[Data items]
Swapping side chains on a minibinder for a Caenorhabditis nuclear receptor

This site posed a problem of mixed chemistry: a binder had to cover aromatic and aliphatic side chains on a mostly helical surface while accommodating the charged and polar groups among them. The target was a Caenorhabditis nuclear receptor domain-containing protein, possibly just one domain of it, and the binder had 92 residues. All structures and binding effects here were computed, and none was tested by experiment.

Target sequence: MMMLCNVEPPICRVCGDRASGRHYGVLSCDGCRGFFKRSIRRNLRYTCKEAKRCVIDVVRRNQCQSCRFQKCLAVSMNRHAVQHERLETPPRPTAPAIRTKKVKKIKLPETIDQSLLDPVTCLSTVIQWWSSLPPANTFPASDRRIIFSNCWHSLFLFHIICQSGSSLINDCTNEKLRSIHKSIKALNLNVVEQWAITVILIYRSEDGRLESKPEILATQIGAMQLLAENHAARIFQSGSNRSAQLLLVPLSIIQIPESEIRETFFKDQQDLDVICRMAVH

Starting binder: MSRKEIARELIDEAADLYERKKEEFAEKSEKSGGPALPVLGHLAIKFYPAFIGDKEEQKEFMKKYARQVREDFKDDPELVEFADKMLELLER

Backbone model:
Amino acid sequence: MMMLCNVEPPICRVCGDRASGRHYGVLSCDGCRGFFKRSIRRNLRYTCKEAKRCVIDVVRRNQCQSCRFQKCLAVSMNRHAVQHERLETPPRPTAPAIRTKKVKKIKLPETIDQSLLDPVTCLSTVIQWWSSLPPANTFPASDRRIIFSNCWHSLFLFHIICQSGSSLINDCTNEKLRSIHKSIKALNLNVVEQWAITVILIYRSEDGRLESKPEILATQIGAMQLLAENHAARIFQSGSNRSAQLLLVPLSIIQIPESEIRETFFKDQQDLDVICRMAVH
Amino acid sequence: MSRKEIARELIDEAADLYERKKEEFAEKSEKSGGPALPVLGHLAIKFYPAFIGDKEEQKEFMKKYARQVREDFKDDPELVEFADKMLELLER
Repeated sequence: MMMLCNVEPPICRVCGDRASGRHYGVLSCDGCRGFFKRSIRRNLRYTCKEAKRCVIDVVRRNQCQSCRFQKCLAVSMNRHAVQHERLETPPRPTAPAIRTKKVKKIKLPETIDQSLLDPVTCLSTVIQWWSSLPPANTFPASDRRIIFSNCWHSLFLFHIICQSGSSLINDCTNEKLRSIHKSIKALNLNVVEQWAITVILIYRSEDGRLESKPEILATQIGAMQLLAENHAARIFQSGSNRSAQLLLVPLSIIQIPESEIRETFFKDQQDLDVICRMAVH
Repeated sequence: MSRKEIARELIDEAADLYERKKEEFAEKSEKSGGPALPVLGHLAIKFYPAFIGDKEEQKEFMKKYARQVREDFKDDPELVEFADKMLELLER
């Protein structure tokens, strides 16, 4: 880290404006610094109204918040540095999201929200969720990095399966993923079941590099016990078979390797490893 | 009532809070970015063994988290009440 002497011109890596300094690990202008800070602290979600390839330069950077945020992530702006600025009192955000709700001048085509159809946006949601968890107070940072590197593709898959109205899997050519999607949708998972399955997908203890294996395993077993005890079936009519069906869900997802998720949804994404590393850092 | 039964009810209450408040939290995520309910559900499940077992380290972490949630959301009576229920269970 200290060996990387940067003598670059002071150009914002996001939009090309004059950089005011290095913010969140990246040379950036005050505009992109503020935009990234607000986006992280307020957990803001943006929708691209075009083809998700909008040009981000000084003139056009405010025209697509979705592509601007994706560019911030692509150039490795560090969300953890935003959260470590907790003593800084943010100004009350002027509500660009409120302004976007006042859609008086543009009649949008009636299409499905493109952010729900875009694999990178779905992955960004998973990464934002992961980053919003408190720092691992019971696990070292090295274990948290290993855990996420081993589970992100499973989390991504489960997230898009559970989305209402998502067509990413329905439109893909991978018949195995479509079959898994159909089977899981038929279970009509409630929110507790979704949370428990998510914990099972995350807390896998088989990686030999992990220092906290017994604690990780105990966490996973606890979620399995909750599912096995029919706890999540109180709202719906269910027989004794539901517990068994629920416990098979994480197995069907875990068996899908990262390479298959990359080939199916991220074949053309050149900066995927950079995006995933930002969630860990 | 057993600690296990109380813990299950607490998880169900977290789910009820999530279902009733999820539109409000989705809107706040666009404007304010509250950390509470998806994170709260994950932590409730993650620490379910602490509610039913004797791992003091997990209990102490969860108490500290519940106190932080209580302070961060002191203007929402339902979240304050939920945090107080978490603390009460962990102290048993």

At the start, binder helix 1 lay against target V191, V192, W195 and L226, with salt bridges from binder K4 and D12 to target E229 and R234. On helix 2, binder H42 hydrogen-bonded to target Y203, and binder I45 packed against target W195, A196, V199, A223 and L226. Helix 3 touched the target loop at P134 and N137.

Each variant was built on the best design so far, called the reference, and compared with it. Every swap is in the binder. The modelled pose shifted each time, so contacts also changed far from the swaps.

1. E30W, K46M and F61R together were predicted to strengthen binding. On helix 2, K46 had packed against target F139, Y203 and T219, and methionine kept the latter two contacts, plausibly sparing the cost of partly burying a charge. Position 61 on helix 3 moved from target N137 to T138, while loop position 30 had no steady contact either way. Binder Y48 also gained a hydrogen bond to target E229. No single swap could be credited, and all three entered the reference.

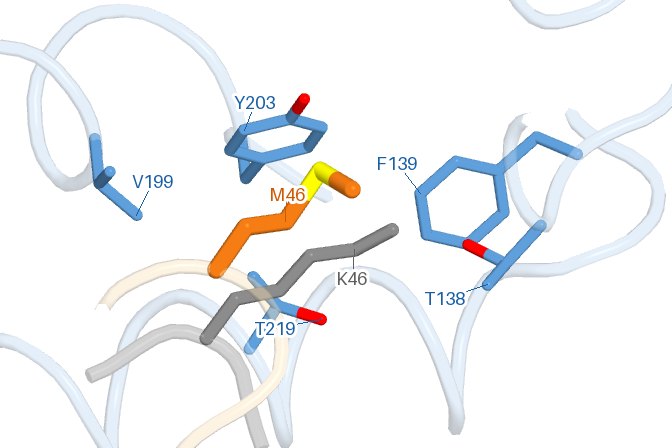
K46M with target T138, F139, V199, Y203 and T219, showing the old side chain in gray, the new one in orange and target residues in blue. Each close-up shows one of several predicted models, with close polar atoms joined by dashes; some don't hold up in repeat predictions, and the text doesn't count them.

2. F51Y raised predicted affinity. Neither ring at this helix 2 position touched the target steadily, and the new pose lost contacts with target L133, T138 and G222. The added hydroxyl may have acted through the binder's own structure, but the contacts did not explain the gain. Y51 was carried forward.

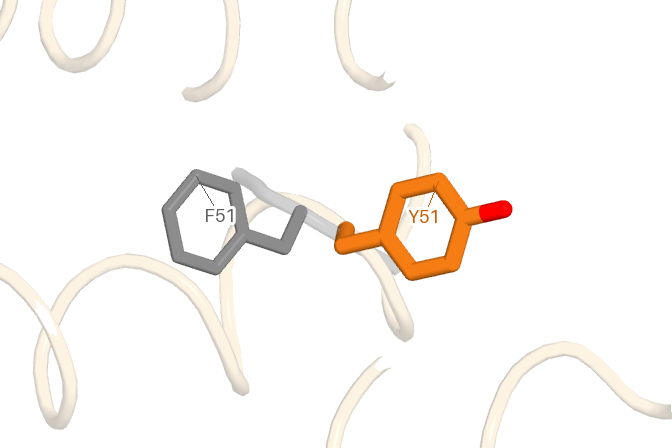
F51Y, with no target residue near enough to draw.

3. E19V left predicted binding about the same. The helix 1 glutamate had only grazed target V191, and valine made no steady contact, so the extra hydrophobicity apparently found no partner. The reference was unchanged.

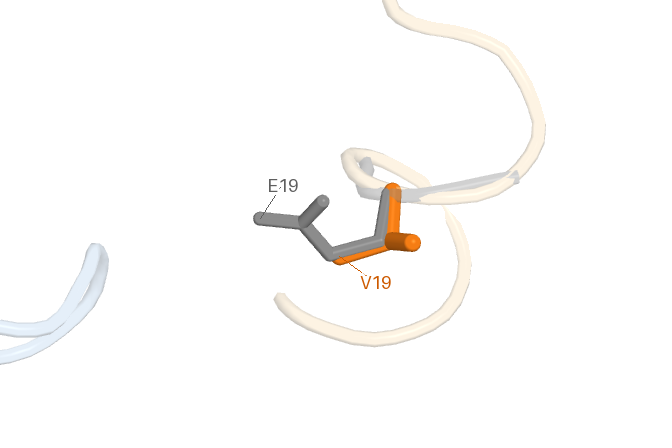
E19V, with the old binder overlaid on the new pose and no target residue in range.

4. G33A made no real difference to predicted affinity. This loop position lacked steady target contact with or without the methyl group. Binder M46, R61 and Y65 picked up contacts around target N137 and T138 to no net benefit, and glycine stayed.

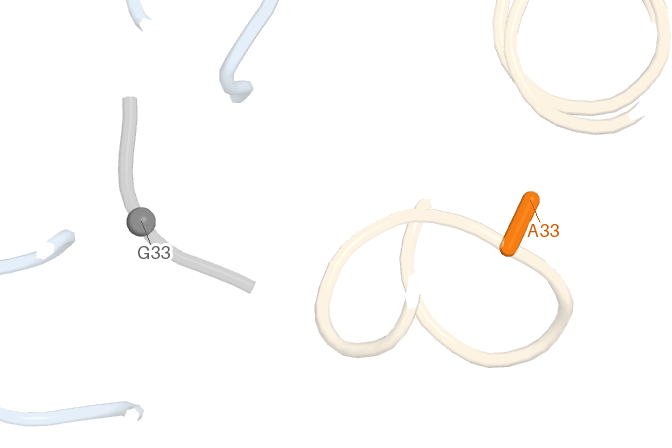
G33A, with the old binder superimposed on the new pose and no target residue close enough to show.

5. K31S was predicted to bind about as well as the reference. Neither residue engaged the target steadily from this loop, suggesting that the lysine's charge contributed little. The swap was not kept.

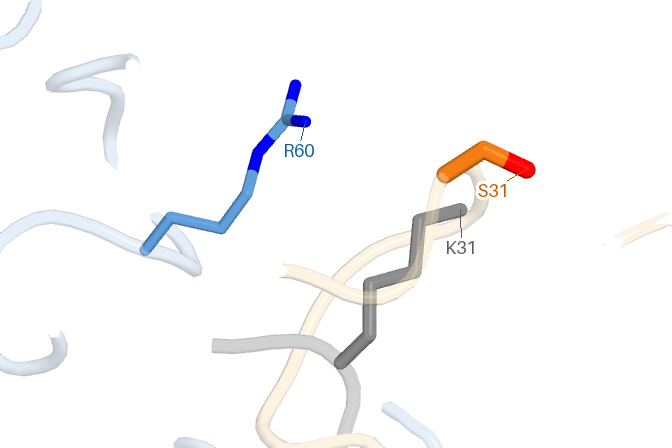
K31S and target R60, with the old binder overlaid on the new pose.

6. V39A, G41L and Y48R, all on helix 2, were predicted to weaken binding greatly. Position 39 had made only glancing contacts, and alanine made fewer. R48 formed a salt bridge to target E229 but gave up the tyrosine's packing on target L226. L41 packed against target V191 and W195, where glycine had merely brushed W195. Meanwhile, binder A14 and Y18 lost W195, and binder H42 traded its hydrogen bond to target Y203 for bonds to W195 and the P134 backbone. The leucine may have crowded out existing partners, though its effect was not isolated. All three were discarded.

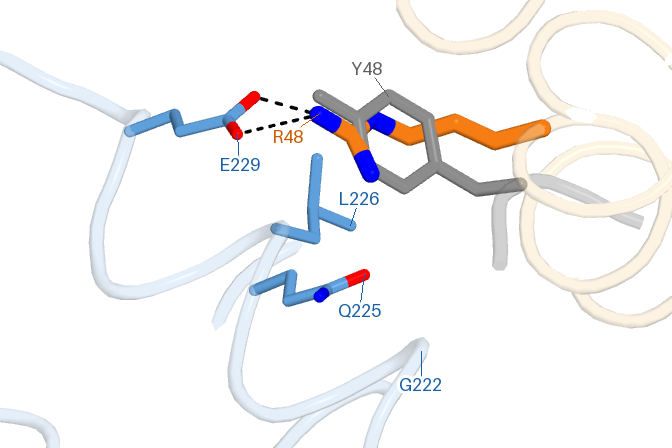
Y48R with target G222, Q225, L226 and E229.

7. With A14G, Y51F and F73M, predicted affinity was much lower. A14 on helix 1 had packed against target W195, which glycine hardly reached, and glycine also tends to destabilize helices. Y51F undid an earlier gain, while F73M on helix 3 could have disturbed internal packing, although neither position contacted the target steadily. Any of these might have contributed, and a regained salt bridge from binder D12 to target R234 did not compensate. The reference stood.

Prompt: Please retype all the entries word for word, omitting the pictures.

Result of the exercise:
Swapping side chains on a minibinder for a Caenorhabditis nuclear receptor

This site posed a problem of mixed chemistry: a binder had to cover aromatic and aliphatic side chains on a mostly helical surface while accommodating the charged and polar groups among them. The target was a Caenorhabditis nuclear receptor domain-containing protein, possibly just one domain of it, and the binder had 92 residues. All structures and binding effects here were computed, and none was tested by experiment.

Target sequence: MMMLCNVEPPICRVCGDRASGRHYGVLSCDGCRGFFKRSIRRNLRYTCKEAKRCVIDVVRRNQCQSCRFQKCLAVSMNRHAVQHERLETPPRPTAPAIRTKKVKKIKLPETIDQSLLDPVTCLSTVIQWWSSLPPANTFPASDRRIIFSNCWHSLFLFHIICQSGSSLINDCTNEKLRSIHKSIKALNLNVVEQWAITVILIYRSEDGRLESKPEILATQIGAMQLLAENHAARIFQSGSNRSAQLLLVPLSIIQIPESEIRETFFKDQQDLDVICRMAVH

Starting binder: MSRKEIARELIDEAADLYERKKEEFAEKSEKSGGPALPVLGHLAIKFYPAFIGDKEEQKEFMKKYARQVREDFKDDPELVEFADKMLELLER

Backbone model:
Amino acid sequence: MMMLCNVEPPICRVCGDRASGRHYGVLSCDGCRGFFKRSIRRNLRYTCKEAKRCVIDVVRRNQCQSCRFQKCLAVSMNRHAVQHERLETPPRPTAPAIRTKKVKKIKLPETIDQSLLDPVTCLSTVIQWWSSLPPANTFPASDRRIIFSNCWHSLFLFHIICQSGSSLINDCTNEKLRSIHKSIKALNLNVVEQWAITVILIYRSEDGRLESKPEILATQIGAMQLLAENHAARIFQSGSNRSAQLLLVPLSIIQIPESEIRETFFKDQQDLDVICRMAVH
Amino acid sequence: MSRKEIARELIDEAADLYERKKEEFAEKSEKSGGPALPVLGHLAIKFYPAFIGDKEEQKEFMKKYARQVREDFKDDPELVEFADKMLELLER
Repeated sequence: MMMLCNVEPPICRVCGDRASGRHYGVLSCDGCRGFFKRSIRRNLRYTCKEAKRCVIDVVRRNQCQSCRFQKCLAVSMNRHAVQHERLETPPRPTAPAIRTKKVKKIKLPETIDQSLLDPVTCLSTVIQWWSSLPPANTFPASDRRIIFSNCWHSLFLFHIICQSGSSLINDCTNEKLRSIHKSIKALNLNVVEQWAITVILIYRSEDGRLESKPEILATQIGAMQLLAENHAARIFQSGSNRSAQLLLVPLSIIQIPESEIRETFFKDQQDLDVICRMAVH
Repeated sequence: MSRKEIARELIDEAADLYERKKEEFAEKSEKSGGPALPVLGHLAIKFYPAFIGDKEEQKEFMKKYARQVREDFKDDPELVEFADKMLELLER
């Protein structure tokens, strides 16, 4: 880290404006610094109204918040540095999201929200969720990095399966993923079941590099016990078979390797490893 | 009532809070970015063994988290009440 002497011109890596300094690990202008800070602290979600390839330069950077945020992530702006600025009192955000709700001048085509159809946006949601968890107070940072590197593709898959109205899997050519999607949708998972399955997908203890294996395993077993005890079936009519069906869900997802998720949804994404590393850092 | 039964009810209450408040939290995520309910559900499940077992380290972490949630959301009576229920269970 200290060996990387940067003598670059002071150009914002996001939009090309004059950089005011290095913010969140990246040379950036005050505009992109503020935009990234607000986006992280307020957990803001943006929708691209075009083809998700909008040009981000000084003139056009405010025209697509979705592509601007994706560019911030692509150039490795560090969300953890935003959260470590907790003593800084943010100004009350002027509500660009409120302004976007006042859609008086543009009649949008009636299409499905493109952010729900875009694999990178779905992955960004998973990464934002992961980053919003408190720092691992019971696990070292090295274990948290290993855990996420081993589970992100499973989390991504489960997230898009559970989305209402998502067509990413329905439109893909991978018949195995479509079959898994159909089977899981038929279970009509409630929110507790979704949370428990998510914990099972995350807390896998088989990686030999992990220092906290017994604690990780105990966490996973606890979620399995909750599912096995029919706890999540109180709202719906269910027989004794539901517990068994629920416990098979994480197995069907875990068996899908990262390479298959990359080939199916991220074949053309050149900066995927950079995006995933930002969630860990 | 057993600690296990109380813990299950607490998880169900977290789910009820999530279902009733999820539109409000989705809107706040666009404007304010509250950390509470998806994170709260994950932590409730993650620490379910602490509610039913004797791992003091997990209990102490969860108490500290519940106190932080209580302070961060002191203007929402339902979240304050939920945090107080978490603390009460962990102290048993």

At the start, binder helix 1 lay against target V191, V192, W195 and L226, with salt bridges from binder K4 and D12 to target E229 and R234. On helix 2, binder H42 hydrogen-bonded to target Y203, and binder I45 packed against target W195, A196, V199, A223 and L226. Helix 3 touched the target loop at P134 and N137.

Each variant was built on the best design so far, called the reference, and compared with it. Every swap is in the binder. The modelled pose shifted each time, so contacts also changed far from the swaps.

1. E30W, K46M and F61R together were predicted to strengthen binding. On helix 2, K46 had packed against target F139, Y203 and T219, and methionine kept the latter two contacts, plausibly sparing the cost of partly burying a charge. Position 61 on helix 3 moved from target N137 to T138, while loop position 30 had no steady contact either way. Binder Y48 also gained a hydrogen bond to target E229. No single swap could be credited, and all three entered the reference.

K46M with target T138, F139, V199, Y203 and T219, showing the old side chain in gray, the new one in orange and target residues in blue. Each close-up shows one of several predicted models, with close polar atoms joined by dashes; some don't hold up in repeat predictions, and the text doesn't count them.

2. F51Y raised predicted affinity. Neither ring at this helix 2 position touched the target steadily, and the new pose lost contacts with target L133, T138 and G222. The added hydroxyl may have acted through the binder's own structure, but the contacts did not explain the gain. Y51 was carried forward.

F51Y, with no target residue near enough to draw.

3. E19V left predicted binding about the same. The helix 1 glutamate had only grazed target V191, and valine made no steady contact, so the extra hydrophobicity apparently found no partner. The reference was unchanged.

E19V, with the old binder overlaid on the new pose and no target residue in range.

4. G33A made no real difference to predicted affinity. This loop position lacked steady target contact with or without the methyl group. Binder M46, R61 and Y65 picked up contacts around target N137 and T138 to no net benefit, and glycine stayed.

G33A, with the old binder superimposed on the new pose and no target residue close enough to show.

5. K31S was predicted to bind about as well as the reference. Neither residue engaged the target steadily from this loop, suggesting that the lysine's charge contributed little. The swap was not kept.

K31S and target R60, with the old binder overlaid on the new pose.

6. V39A, G41L and Y48R, all on helix 2, were predicted to weaken binding greatly. Position 39 had made only glancing contacts, and alanine made fewer. R48 formed a salt bridge to target E229 but gave up the tyrosine's packing on target L226. L41 packed against target V191 and W195, where glycine had merely brushed W195. Meanwhile, binder A14 and Y18 lost W195, and binder H42 traded its hydrogen bond to target Y203 for bonds to W195 and the P134 backbone. The leucine may have crowded out existing partners, though its effect was not isolated. All three were discarded.

Y48R with target G222, Q225, L226 and E229.

7. With A14G, Y51F and F73M, predicted affinity was much lower. A14 on helix 1 had packed against target W195, which glycine hardly reached, and glycine also tends to destabilize helices. Y51F undid an earlier gain, while F73M on helix 3 could have disturbed internal packing, although neither position contacted the target steadily. Any of these might have contributed, and a regained salt bridge from binder D12 to target R234 did not compensate. The reference stood.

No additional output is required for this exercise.